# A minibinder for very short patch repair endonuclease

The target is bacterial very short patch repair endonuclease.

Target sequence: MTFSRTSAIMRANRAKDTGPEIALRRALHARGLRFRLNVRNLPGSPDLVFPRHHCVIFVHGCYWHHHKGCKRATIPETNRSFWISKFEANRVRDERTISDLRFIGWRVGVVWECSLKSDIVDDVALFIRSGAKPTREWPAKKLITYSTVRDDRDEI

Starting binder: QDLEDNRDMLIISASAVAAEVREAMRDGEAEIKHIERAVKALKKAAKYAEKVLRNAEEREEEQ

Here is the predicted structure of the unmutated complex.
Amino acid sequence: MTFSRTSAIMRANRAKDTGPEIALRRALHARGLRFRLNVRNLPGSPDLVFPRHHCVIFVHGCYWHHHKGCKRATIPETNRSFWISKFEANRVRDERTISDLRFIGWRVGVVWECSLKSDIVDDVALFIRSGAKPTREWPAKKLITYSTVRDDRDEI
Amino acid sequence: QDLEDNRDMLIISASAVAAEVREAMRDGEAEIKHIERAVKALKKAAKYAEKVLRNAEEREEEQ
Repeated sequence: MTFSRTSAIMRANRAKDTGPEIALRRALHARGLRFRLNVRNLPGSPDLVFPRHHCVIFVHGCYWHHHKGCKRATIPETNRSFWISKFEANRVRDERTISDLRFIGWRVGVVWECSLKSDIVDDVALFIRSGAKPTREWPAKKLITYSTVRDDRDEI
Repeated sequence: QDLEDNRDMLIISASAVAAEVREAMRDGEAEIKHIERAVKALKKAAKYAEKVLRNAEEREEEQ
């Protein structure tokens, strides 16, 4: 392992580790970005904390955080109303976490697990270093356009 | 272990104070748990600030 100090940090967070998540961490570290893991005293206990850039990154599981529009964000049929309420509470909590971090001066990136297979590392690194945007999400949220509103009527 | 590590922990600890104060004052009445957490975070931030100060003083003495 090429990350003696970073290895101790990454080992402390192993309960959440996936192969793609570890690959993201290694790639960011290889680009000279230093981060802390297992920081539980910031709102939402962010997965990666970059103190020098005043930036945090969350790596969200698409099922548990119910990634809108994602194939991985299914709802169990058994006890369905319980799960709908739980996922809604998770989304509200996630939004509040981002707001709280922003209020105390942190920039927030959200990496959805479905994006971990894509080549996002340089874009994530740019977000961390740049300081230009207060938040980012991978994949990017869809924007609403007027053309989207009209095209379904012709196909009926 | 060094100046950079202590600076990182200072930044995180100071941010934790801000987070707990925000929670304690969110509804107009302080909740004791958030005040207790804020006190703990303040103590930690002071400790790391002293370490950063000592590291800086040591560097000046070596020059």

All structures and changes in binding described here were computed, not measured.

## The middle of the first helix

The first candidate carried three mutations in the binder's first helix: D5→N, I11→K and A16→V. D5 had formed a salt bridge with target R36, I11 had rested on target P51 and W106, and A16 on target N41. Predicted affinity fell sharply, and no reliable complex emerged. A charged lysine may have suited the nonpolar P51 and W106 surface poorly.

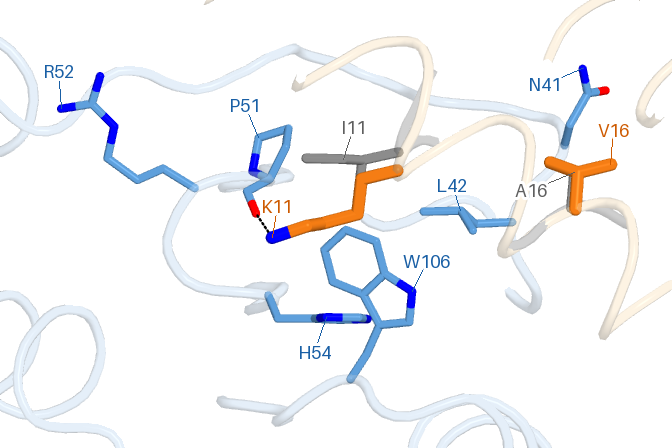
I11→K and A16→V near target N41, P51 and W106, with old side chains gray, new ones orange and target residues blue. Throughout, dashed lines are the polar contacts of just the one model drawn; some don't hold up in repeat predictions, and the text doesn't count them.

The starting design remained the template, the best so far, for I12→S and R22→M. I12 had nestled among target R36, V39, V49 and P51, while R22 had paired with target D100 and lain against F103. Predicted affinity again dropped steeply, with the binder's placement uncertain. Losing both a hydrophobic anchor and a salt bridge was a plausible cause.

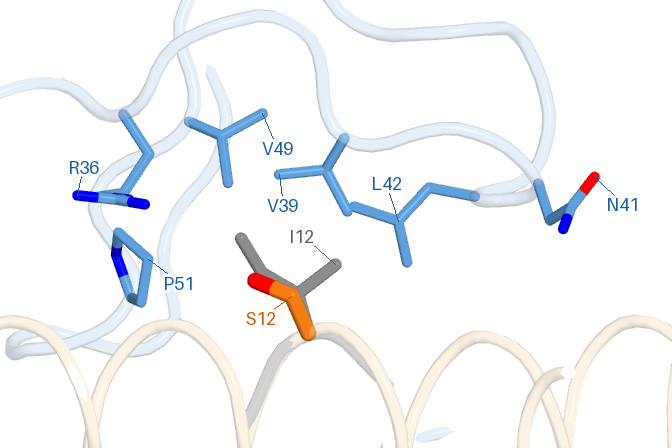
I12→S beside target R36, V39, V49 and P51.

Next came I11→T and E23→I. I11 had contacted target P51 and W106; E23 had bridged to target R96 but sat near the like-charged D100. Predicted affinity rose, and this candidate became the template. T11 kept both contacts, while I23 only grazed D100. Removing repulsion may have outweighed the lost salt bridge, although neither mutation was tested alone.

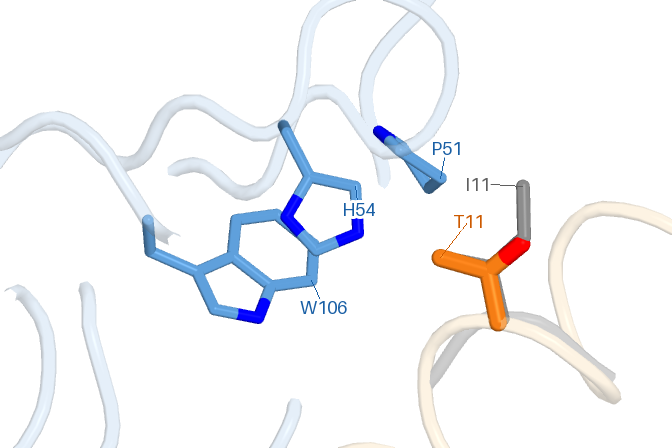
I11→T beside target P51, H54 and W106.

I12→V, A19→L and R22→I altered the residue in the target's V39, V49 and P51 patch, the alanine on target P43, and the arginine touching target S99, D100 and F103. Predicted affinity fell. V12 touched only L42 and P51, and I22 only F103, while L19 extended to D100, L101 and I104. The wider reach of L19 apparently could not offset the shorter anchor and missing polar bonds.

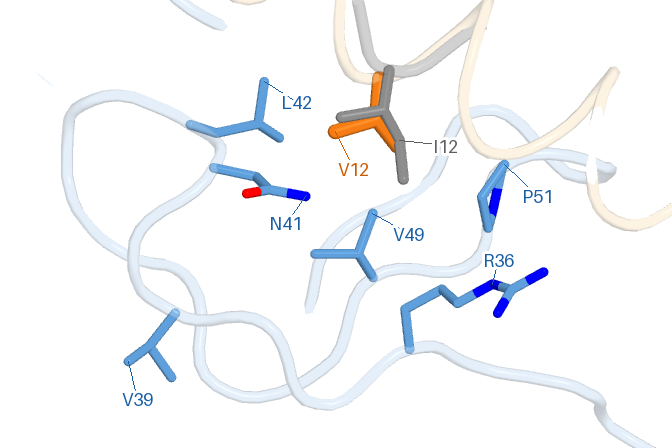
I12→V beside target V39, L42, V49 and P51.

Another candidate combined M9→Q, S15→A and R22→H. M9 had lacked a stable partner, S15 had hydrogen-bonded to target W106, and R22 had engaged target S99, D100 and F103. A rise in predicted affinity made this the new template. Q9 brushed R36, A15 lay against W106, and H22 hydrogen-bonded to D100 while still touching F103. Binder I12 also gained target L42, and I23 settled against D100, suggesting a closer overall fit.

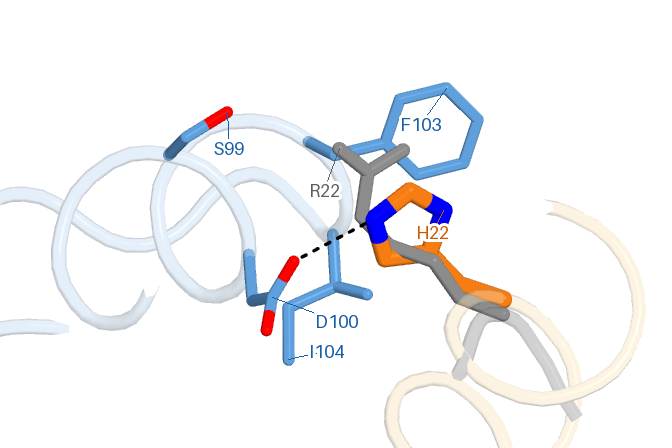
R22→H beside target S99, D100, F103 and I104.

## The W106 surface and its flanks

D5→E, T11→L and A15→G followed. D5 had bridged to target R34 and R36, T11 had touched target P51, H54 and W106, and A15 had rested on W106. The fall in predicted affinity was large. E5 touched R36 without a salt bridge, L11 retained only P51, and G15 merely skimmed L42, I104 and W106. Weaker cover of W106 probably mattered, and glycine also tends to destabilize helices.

★ ★ ★ ★

TASK DESCRIPTION
When you set down the records above, copy every line exactly and exclude the pictures.

RESULT BELOW
# A minibinder for very short patch repair endonuclease

The target is bacterial very short patch repair endonuclease.

Target sequence: MTFSRTSAIMRANRAKDTGPEIALRRALHARGLRFRLNVRNLPGSPDLVFPRHHCVIFVHGCYWHHHKGCKRATIPETNRSFWISKFEANRVRDERTISDLRFIGWRVGVVWECSLKSDIVDDVALFIRSGAKPTREWPAKKLITYSTVRDDRDEI

Starting binder: QDLEDNRDMLIISASAVAAEVREAMRDGEAEIKHIERAVKALKKAAKYAEKVLRNAEEREEEQ

Here is the predicted structure of the unmutated complex.
Amino acid sequence: MTFSRTSAIMRANRAKDTGPEIALRRALHARGLRFRLNVRNLPGSPDLVFPRHHCVIFVHGCYWHHHKGCKRATIPETNRSFWISKFEANRVRDERTISDLRFIGWRVGVVWECSLKSDIVDDVALFIRSGAKPTREWPAKKLITYSTVRDDRDEI
Amino acid sequence: QDLEDNRDMLIISASAVAAEVREAMRDGEAEIKHIERAVKALKKAAKYAEKVLRNAEEREEEQ
Repeated sequence: MTFSRTSAIMRANRAKDTGPEIALRRALHARGLRFRLNVRNLPGSPDLVFPRHHCVIFVHGCYWHHHKGCKRATIPETNRSFWISKFEANRVRDERTISDLRFIGWRVGVVWECSLKSDIVDDVALFIRSGAKPTREWPAKKLITYSTVRDDRDEI
Repeated sequence: QDLEDNRDMLIISASAVAAEVREAMRDGEAEIKHIERAVKALKKAAKYAEKVLRNAEEREEEQ
């Protein structure tokens, strides 16, 4: 392992580790970005904390955080109303976490697990270093356009 | 272990104070748990600030 100090940090967070998540961490570290893991005293206990850039990154599981529009964000049929309420509470909590971090001066990136297979590392690194945007999400949220509103009527 | 590590922990600890104060004052009445957490975070931030100060003083003495 090429990350003696970073290895101790990454080992402390192993309960959440996936192969793609570890690959993201290694790639960011290889680009000279230093981060802390297992920081539980910031709102939402962010997965990666970059103190020098005043930036945090969350790596969200698409099922548990119910990634809108994602194939991985299914709802169990058994006890369905319980799960709908739980996922809604998770989304509200996630939004509040981002707001709280922003209020105390942190920039927030959200990496959805479905994006971990894509080549996002340089874009994530740019977000961390740049300081230009207060938040980012991978994949990017869809924007609403007027053309989207009209095209379904012709196909009926 | 060094100046950079202590600076990182200072930044995180100071941010934790801000987070707990925000929670304690969110509804107009302080909740004791958030005040207790804020006190703990303040103590930690002071400790790391002293370490950063000592590291800086040591560097000046070596020059």

All structures and changes in binding described here were computed, not measured.

## The middle of the first helix

The first candidate carried three mutations in the binder's first helix: D5→N, I11→K and A16→V. D5 had formed a salt bridge with target R36, I11 had rested on target P51 and W106, and A16 on target N41. Predicted affinity fell sharply, and no reliable complex emerged. A charged lysine may have suited the nonpolar P51 and W106 surface poorly.

I11→K and A16→V near target N41, P51 and W106, with old side chains gray, new ones orange and target residues blue. Throughout, dashed lines are the polar contacts of just the one model drawn; some don't hold up in repeat predictions, and the text doesn't count them.

The starting design remained the template, the best so far, for I12→S and R22→M. I12 had nestled among target R36, V39, V49 and P51, while R22 had paired with target D100 and lain against F103. Predicted affinity again dropped steeply, with the binder's placement uncertain. Losing both a hydrophobic anchor and a salt bridge was a plausible cause.

I12→S beside target R36, V39, V49 and P51.

Next came I11→T and E23→I. I11 had contacted target P51 and W106; E23 had bridged to target R96 but sat near the like-charged D100. Predicted affinity rose, and this candidate became the template. T11 kept both contacts, while I23 only grazed D100. Removing repulsion may have outweighed the lost salt bridge, although neither mutation was tested alone.

I11→T beside target P51, H54 and W106.

I12→V, A19→L and R22→I altered the residue in the target's V39, V49 and P51 patch, the alanine on target P43, and the arginine touching target S99, D100 and F103. Predicted affinity fell. V12 touched only L42 and P51, and I22 only F103, while L19 extended to D100, L101 and I104. The wider reach of L19 apparently could not offset the shorter anchor and missing polar bonds.

I12→V beside target V39, L42, V49 and P51.

Another candidate combined M9→Q, S15→A and R22→H. M9 had lacked a stable partner, S15 had hydrogen-bonded to target W106, and R22 had engaged target S99, D100 and F103. A rise in predicted affinity made this the new template. Q9 brushed R36, A15 lay against W106, and H22 hydrogen-bonded to D100 while still touching F103. Binder I12 also gained target L42, and I23 settled against D100, suggesting a closer overall fit.

R22→H beside target S99, D100, F103 and I104.

## The W106 surface and its flanks

D5→E, T11→L and A15→G followed. D5 had bridged to target R34 and R36, T11 had touched target P51, H54 and W106, and A15 had rested on W106. The fall in predicted affinity was large. E5 touched R36 without a salt bridge, L11 retained only P51, and G15 merely skimmed L42, I104 and W106. Weaker cover of W106 probably mattered, and glycine also tends to destabilize helices.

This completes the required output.